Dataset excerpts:
○ ○ ○ ○ ○ ○ ○

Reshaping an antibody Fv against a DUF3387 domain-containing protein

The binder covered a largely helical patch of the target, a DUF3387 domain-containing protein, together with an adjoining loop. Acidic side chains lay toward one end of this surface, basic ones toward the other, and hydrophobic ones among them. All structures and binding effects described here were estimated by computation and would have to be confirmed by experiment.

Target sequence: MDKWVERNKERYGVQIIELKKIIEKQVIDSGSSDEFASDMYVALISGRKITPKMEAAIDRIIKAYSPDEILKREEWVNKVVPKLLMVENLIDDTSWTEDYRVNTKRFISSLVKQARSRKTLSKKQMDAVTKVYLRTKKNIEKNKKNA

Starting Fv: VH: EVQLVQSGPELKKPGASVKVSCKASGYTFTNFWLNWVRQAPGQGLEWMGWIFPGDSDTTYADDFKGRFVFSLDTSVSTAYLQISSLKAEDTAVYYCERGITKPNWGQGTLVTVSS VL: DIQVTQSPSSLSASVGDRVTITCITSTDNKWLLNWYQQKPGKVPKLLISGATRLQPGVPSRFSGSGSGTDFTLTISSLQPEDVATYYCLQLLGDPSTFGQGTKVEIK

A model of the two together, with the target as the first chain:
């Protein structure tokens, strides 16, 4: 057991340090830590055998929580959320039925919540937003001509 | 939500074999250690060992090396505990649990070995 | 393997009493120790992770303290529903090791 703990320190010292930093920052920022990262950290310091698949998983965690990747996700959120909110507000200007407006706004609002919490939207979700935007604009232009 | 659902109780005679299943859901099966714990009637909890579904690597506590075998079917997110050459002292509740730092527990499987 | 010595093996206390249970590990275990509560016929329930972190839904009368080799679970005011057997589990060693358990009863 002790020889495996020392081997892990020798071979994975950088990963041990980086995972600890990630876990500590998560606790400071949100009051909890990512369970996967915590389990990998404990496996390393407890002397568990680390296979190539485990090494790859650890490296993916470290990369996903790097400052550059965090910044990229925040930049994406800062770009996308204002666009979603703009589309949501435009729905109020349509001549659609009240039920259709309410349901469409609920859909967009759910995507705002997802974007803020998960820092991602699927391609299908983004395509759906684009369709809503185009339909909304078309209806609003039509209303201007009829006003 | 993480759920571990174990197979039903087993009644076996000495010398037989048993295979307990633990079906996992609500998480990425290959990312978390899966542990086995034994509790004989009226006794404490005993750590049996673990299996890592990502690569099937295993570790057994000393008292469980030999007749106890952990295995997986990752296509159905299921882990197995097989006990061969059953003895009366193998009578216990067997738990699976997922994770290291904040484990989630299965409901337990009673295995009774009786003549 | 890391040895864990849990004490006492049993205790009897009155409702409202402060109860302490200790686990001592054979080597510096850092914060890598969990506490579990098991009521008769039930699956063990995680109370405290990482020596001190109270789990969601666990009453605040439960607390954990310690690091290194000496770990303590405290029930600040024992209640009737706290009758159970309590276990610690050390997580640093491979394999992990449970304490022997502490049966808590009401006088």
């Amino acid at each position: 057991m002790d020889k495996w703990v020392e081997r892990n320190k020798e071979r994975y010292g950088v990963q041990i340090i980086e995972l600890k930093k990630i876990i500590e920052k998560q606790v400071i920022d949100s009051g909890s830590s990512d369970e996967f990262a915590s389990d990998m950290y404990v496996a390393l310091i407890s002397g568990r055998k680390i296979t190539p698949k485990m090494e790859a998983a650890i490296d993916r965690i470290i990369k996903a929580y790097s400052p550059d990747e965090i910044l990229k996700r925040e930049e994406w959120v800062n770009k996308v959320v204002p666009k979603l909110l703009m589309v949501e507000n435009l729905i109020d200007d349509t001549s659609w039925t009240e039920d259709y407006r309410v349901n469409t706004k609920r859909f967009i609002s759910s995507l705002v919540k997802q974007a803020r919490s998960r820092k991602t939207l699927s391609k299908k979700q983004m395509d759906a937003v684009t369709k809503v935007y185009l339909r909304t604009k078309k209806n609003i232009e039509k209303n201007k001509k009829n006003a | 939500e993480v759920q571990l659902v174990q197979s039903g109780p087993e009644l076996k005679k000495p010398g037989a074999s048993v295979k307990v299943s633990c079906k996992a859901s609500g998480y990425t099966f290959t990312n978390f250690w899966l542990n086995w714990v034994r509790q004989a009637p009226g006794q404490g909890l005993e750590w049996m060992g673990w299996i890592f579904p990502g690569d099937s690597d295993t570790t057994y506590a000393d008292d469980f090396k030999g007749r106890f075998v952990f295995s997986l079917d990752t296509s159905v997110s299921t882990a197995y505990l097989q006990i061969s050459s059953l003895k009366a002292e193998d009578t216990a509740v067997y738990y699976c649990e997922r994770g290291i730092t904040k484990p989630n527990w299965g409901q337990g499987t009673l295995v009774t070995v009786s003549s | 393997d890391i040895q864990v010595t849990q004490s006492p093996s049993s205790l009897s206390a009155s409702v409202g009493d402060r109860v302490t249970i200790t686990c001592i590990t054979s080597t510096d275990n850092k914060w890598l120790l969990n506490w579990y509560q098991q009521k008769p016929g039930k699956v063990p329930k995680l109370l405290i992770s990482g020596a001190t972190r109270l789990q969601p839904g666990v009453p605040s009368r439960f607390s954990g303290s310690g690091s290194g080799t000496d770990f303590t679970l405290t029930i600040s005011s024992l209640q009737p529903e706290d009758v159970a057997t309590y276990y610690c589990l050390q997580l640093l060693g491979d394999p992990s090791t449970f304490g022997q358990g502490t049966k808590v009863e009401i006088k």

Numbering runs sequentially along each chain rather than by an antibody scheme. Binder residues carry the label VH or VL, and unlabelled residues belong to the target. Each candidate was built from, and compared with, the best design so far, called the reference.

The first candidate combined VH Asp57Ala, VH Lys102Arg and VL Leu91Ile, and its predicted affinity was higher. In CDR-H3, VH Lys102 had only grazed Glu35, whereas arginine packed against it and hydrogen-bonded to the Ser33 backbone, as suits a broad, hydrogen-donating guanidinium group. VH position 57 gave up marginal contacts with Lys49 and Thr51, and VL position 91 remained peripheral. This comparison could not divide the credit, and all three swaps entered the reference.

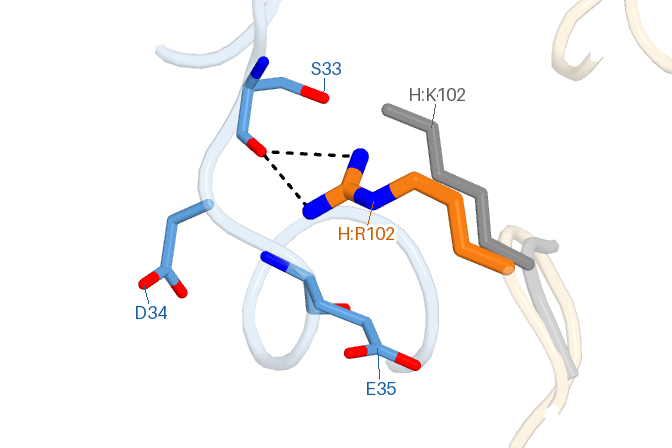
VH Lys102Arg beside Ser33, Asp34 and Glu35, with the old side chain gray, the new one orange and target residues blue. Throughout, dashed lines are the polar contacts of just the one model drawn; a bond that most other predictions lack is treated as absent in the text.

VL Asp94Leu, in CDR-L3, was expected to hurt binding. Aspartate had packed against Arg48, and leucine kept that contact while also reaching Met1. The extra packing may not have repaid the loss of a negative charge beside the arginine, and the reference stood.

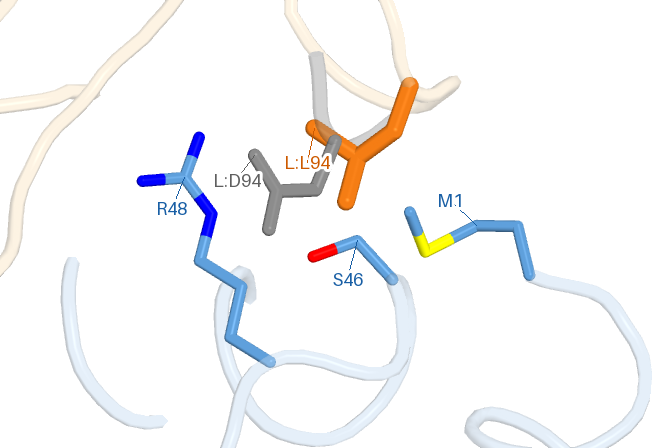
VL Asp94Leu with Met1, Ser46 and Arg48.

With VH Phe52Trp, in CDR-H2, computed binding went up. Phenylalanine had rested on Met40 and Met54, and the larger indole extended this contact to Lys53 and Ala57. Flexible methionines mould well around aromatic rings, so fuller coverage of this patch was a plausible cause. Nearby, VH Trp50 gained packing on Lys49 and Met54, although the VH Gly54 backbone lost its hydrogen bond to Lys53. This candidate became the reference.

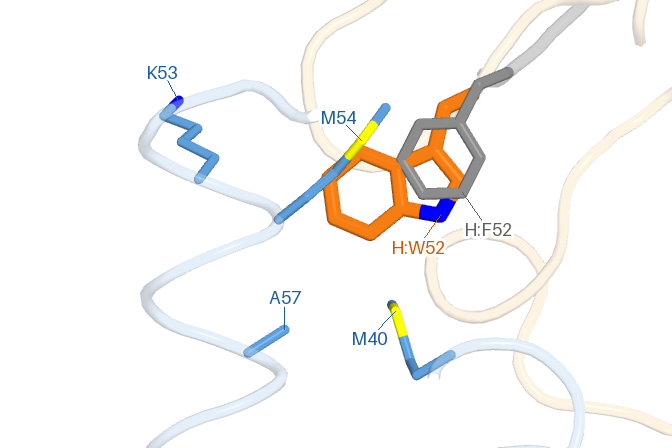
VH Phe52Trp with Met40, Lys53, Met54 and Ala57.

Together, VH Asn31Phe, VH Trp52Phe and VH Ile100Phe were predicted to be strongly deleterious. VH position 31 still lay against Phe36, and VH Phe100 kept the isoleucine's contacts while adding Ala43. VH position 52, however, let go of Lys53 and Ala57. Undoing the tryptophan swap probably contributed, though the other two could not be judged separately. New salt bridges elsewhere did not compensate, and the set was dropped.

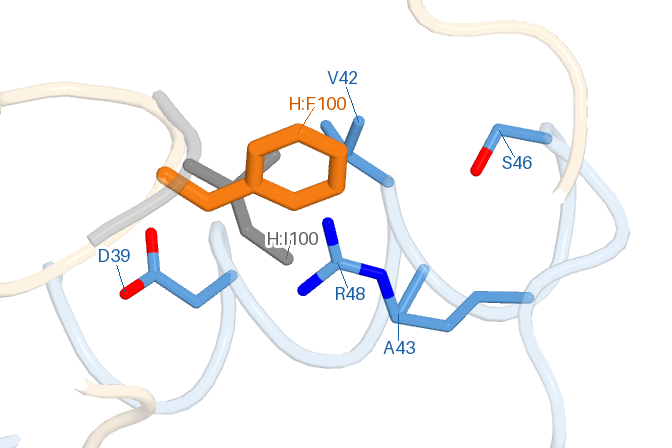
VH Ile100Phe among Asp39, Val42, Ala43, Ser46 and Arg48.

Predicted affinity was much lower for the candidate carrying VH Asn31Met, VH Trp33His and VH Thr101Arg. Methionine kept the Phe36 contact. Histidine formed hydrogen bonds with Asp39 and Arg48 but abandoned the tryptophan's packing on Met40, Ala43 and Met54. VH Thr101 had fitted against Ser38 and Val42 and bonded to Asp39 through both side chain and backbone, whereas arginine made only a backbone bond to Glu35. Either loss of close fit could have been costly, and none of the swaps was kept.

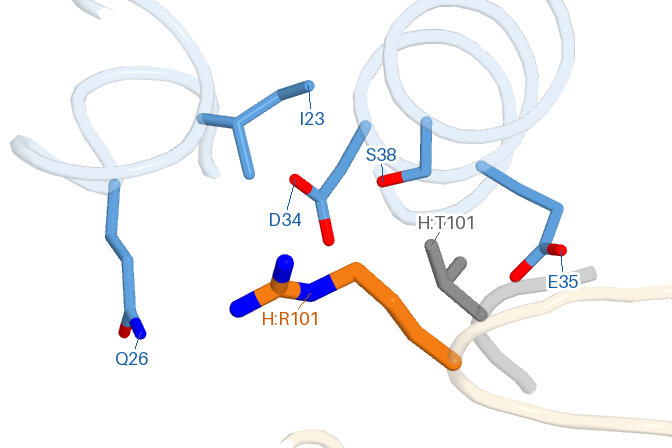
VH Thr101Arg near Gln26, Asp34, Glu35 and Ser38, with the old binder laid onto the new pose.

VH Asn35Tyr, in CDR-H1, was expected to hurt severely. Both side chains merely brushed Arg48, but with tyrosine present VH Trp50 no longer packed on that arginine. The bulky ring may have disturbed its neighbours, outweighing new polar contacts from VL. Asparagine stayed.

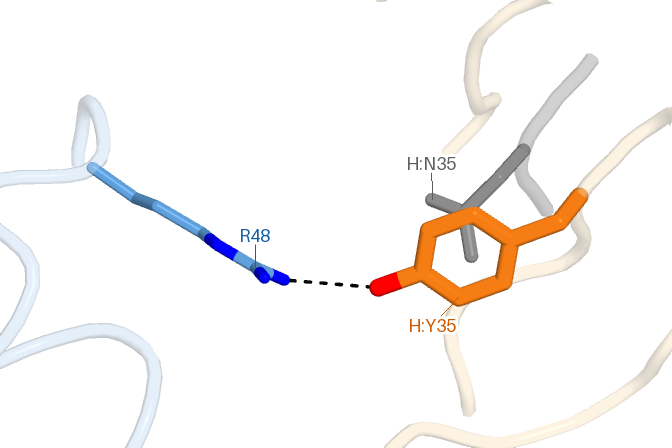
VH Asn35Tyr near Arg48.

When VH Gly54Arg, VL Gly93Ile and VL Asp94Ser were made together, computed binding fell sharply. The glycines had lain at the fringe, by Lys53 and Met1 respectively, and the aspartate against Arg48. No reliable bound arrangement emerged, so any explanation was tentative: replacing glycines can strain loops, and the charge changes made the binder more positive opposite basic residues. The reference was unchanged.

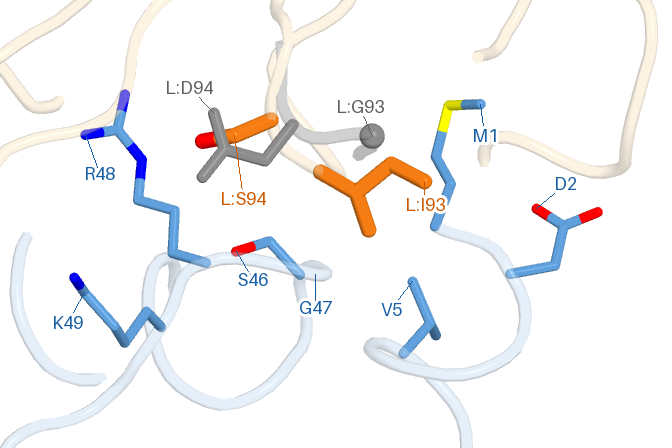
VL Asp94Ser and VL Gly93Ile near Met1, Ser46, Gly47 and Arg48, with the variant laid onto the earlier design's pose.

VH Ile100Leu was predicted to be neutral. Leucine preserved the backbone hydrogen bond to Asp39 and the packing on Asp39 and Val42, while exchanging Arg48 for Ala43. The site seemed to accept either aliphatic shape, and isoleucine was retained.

○ ○ ○ ○ ○ ○ ○

Prompt ▸
In the data above, which lines include "model"? Return those lines.

Answer space ▸
A model of the two together, with the target as the first chain:
VH Lys102Arg beside Ser33, Asp34 and Glu35, with the old side chain gray, the new one orange and target residues blue. Throughout, dashed lines are the polar contacts of just the one model drawn; a bond that most other predictions lack is treated as absent in the text.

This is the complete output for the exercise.